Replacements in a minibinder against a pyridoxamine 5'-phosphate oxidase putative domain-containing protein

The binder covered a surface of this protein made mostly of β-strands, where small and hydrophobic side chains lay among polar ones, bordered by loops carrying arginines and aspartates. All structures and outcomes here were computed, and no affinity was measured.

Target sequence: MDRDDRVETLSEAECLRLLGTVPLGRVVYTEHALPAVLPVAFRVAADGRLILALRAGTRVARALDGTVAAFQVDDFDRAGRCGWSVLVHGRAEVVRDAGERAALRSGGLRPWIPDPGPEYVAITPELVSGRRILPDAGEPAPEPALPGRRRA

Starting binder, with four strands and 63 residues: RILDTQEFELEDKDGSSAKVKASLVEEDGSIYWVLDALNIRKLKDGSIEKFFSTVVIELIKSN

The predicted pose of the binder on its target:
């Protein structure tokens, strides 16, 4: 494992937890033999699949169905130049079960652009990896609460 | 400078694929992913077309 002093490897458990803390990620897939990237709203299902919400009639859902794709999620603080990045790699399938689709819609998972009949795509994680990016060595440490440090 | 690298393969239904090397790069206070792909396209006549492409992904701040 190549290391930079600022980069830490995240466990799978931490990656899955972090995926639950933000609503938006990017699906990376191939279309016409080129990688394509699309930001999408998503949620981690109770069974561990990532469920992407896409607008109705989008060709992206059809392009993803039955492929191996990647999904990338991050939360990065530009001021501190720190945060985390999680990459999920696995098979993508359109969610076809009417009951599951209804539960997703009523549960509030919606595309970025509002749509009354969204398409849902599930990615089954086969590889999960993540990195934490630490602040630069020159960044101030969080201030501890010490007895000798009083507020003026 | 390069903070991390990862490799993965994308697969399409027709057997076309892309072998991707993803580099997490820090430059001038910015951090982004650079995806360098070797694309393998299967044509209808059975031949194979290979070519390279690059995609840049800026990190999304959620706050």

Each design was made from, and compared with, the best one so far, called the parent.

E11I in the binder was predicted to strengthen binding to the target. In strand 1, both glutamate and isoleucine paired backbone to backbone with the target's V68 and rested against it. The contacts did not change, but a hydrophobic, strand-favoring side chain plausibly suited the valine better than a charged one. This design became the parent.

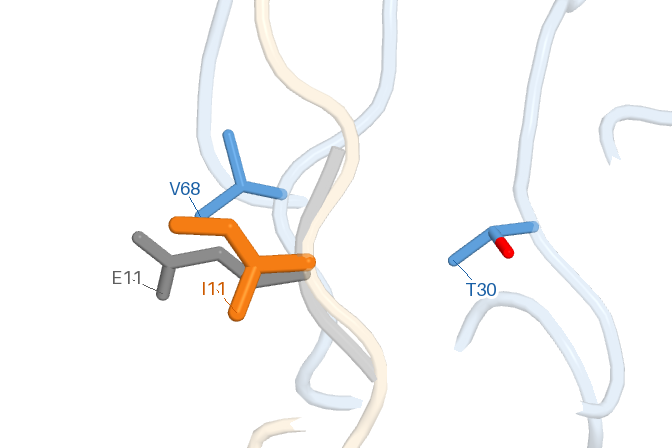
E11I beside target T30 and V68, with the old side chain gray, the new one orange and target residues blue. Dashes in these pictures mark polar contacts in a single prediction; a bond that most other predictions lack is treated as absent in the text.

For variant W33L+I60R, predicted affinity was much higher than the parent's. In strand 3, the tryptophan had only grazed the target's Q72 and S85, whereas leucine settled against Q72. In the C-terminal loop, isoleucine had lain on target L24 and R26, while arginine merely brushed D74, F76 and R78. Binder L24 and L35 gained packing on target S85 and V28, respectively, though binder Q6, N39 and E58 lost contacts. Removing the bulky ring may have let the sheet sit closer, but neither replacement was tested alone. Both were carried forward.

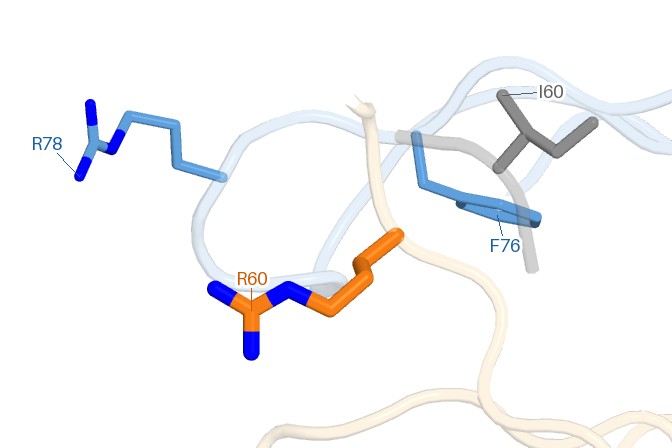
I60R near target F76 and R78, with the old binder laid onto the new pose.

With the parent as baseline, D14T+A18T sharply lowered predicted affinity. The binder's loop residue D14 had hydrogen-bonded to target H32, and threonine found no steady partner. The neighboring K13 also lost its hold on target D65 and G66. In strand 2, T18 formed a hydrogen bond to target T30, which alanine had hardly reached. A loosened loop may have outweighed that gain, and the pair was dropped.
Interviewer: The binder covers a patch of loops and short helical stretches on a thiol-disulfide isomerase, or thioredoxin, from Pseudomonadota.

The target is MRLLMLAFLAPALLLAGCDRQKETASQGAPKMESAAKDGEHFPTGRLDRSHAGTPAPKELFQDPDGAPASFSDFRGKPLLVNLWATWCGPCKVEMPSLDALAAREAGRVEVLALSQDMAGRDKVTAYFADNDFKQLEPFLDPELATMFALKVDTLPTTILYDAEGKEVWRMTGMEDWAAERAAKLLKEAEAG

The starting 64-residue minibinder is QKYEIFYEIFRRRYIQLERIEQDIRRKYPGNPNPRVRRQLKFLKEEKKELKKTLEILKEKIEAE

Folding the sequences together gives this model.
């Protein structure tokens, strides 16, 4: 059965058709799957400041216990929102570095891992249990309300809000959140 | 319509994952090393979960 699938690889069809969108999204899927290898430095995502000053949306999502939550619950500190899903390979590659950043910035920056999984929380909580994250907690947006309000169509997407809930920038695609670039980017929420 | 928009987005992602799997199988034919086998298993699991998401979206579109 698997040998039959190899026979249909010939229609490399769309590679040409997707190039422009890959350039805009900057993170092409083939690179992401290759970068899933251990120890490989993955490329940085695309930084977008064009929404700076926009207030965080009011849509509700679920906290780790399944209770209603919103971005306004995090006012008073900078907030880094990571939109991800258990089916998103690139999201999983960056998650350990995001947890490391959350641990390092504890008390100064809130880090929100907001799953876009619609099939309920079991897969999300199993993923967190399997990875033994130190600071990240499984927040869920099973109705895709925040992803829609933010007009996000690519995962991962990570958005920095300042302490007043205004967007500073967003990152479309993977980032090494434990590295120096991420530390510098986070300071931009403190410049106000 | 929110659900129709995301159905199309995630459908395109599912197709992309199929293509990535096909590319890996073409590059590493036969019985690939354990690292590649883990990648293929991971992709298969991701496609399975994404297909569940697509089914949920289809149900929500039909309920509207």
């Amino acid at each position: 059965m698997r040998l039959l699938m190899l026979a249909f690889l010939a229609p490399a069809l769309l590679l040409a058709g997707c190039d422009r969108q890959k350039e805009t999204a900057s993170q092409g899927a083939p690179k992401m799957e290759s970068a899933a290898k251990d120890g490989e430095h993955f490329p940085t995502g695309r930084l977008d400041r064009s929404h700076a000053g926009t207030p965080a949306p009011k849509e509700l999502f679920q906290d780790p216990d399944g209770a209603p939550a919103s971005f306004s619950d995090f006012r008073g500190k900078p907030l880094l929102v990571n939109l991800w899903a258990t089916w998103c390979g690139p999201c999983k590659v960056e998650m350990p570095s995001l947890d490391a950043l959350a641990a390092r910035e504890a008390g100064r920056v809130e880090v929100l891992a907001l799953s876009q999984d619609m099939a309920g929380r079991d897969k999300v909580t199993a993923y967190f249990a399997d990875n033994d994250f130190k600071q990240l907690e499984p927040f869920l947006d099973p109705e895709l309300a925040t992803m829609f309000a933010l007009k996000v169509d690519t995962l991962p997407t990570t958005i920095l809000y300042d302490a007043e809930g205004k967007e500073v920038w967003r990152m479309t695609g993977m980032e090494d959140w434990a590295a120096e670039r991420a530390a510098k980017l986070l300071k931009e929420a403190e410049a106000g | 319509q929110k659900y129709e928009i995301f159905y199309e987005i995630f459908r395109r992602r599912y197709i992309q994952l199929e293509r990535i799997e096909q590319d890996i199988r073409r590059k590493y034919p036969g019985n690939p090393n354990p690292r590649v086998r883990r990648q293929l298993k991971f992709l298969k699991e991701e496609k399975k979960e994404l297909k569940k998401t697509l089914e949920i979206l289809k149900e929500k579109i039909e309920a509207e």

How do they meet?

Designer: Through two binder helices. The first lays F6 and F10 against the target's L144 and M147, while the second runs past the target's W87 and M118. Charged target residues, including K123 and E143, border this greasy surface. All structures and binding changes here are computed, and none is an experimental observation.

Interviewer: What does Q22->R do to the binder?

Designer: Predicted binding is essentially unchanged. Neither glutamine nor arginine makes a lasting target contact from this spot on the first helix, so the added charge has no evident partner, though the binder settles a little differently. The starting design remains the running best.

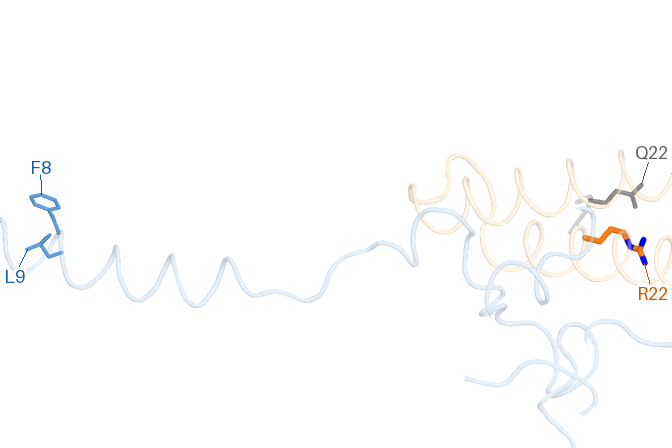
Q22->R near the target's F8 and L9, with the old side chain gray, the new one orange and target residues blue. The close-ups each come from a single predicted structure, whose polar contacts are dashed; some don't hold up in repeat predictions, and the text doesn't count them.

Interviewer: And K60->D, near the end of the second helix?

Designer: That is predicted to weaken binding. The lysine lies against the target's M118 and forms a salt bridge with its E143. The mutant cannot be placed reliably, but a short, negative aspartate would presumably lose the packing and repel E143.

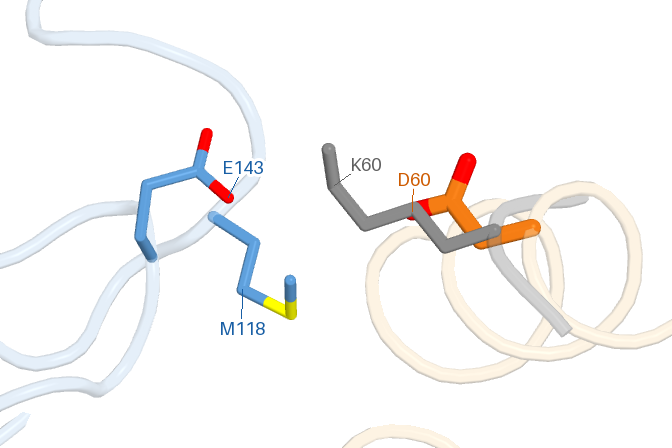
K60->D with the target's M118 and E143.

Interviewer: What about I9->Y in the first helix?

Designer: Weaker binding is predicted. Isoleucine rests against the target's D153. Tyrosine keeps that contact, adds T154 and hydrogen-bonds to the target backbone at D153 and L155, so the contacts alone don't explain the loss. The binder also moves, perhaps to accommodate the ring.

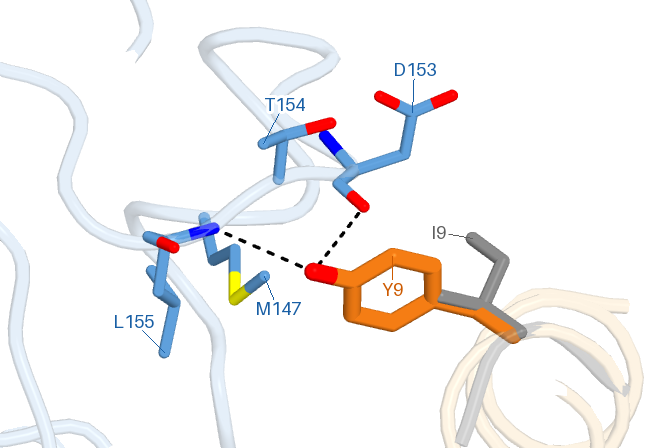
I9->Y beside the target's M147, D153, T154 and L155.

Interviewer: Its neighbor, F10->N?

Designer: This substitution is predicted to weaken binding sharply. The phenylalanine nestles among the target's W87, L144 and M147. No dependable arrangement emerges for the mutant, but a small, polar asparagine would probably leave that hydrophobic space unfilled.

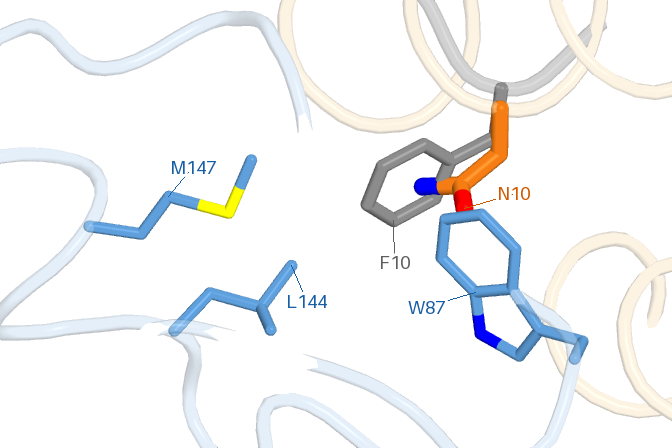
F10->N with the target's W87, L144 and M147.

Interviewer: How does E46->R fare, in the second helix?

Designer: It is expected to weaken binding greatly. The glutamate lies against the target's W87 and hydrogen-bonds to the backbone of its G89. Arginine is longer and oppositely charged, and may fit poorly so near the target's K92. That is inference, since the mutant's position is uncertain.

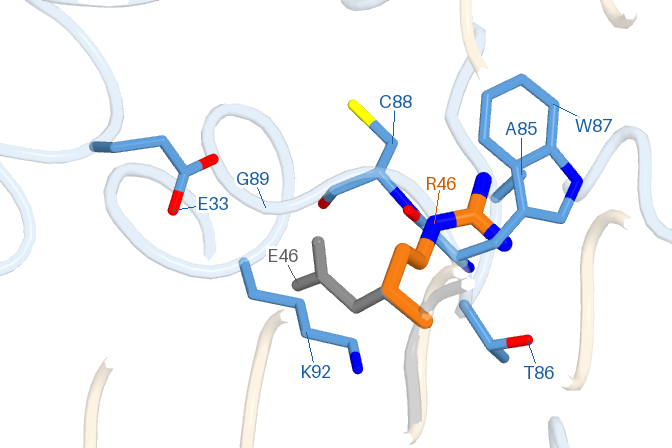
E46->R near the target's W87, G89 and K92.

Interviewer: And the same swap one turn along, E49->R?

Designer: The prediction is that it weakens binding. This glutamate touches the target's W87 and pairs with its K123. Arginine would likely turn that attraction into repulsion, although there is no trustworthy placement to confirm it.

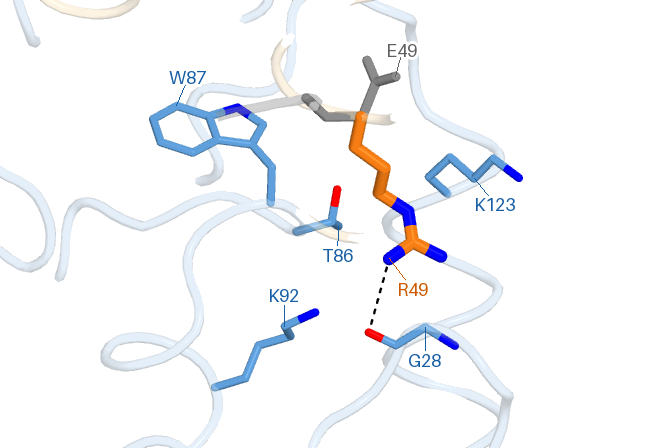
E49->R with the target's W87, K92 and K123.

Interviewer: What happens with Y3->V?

● ● ● ● ● ● ●

> _Task goal_:
From the line holding "Interviewer: What about" to the line holding "Interviewer: Its neighbor, F10->N?", both included, retype the entries above exactly and drop the pictures.

> _Solution for this exercise_:
Interviewer: What about I9->Y in the first helix?

Designer: Weaker binding is predicted. Isoleucine rests against the target's D153. Tyrosine keeps that contact, adds T154 and hydrogen-bonds to the target backbone at D153 and L155, so the contacts alone don't explain the loss. The binder also moves, perhaps to accommodate the ring.

I9->Y beside the target's M147, D153, T154 and L155.

Interviewer: Its neighbor, F10->N?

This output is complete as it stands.